» **Raw data**

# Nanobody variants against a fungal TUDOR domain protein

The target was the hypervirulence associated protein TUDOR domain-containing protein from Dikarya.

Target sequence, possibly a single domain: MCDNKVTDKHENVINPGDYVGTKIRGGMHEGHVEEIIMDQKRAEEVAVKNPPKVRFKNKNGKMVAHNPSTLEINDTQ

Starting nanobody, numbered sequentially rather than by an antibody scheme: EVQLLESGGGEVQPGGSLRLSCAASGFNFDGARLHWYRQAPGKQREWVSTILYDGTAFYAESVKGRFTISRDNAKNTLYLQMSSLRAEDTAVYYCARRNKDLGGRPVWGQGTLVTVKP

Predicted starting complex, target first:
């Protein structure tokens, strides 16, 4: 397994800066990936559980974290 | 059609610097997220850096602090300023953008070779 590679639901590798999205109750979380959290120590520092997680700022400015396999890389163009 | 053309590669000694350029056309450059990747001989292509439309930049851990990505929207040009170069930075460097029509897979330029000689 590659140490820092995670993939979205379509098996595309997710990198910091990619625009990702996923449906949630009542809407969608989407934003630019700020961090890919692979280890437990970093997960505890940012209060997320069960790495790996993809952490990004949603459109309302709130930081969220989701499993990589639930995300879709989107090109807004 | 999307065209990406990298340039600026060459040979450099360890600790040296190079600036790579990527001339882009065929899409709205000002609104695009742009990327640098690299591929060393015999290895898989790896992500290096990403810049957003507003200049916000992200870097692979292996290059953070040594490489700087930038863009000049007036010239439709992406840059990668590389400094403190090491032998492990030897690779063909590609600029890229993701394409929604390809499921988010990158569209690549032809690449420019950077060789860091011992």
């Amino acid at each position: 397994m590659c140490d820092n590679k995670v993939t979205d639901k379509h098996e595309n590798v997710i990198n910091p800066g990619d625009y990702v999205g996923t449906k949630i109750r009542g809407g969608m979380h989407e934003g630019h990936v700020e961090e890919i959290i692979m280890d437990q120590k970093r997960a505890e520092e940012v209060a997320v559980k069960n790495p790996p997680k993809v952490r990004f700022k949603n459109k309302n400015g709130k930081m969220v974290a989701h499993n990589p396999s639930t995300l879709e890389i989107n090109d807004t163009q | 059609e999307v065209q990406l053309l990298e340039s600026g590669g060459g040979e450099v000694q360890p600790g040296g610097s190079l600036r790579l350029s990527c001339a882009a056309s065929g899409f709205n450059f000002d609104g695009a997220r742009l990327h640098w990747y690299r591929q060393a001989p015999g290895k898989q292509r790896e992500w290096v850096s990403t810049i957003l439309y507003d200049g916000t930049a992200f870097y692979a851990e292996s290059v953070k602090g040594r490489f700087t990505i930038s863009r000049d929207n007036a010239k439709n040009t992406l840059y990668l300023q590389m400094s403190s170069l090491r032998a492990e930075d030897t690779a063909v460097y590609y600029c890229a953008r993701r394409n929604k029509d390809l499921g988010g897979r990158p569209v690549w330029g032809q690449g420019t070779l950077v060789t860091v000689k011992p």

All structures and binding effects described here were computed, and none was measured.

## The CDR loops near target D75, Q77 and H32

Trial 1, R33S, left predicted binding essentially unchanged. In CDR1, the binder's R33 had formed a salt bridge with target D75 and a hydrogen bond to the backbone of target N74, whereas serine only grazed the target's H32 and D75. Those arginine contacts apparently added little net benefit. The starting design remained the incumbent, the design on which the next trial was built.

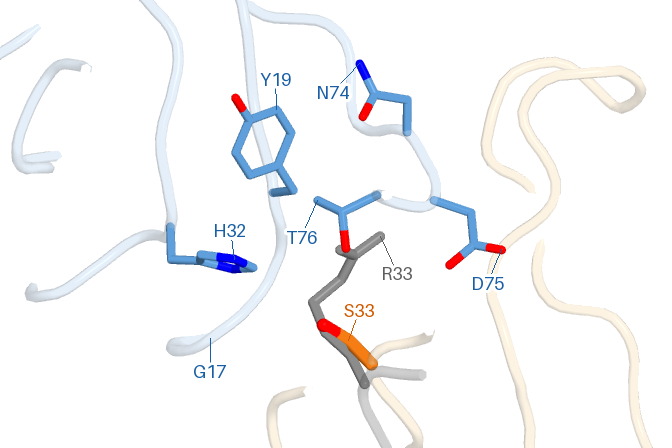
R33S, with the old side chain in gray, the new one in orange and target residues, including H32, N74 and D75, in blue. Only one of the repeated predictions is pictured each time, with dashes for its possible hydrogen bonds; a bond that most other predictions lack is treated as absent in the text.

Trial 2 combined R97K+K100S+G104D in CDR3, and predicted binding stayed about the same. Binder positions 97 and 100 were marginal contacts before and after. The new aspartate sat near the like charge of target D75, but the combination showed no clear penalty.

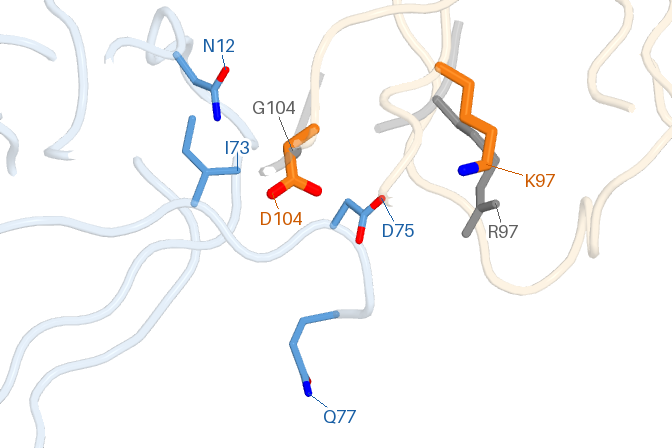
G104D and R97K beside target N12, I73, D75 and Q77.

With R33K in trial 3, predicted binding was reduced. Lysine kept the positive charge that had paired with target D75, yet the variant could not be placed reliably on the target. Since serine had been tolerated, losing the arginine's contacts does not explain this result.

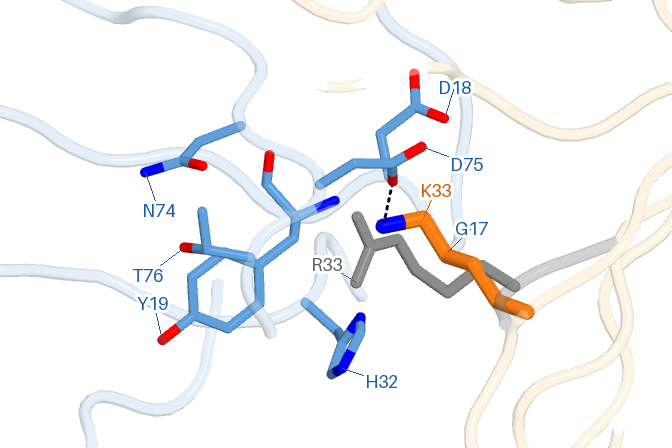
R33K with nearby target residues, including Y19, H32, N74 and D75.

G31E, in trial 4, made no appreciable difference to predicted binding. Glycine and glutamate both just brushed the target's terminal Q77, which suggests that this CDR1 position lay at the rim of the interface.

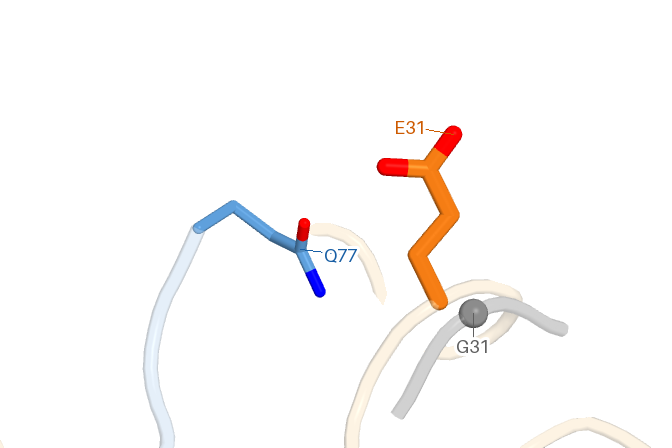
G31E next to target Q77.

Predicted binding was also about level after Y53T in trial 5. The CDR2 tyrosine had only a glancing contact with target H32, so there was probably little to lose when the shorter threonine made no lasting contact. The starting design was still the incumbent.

» **Requirement**
At the line containing "G31E, in trial", begin reproducing the entries word for word, and continue through their last line. Leave out the pictures.

» **Solution to the exercise**
G31E, in trial 4, made no appreciable difference to predicted binding. Glycine and glutamate both just brushed the target's terminal Q77, which suggests that this CDR1 position lay at the rim of the interface.

G31E next to target Q77.

Predicted binding was also about level after Y53T in trial 5. The CDR2 tyrosine had only a glancing contact with target H32, so there was probably little to lose when the shorter threonine made no lasting contact. The starting design was still the incumbent.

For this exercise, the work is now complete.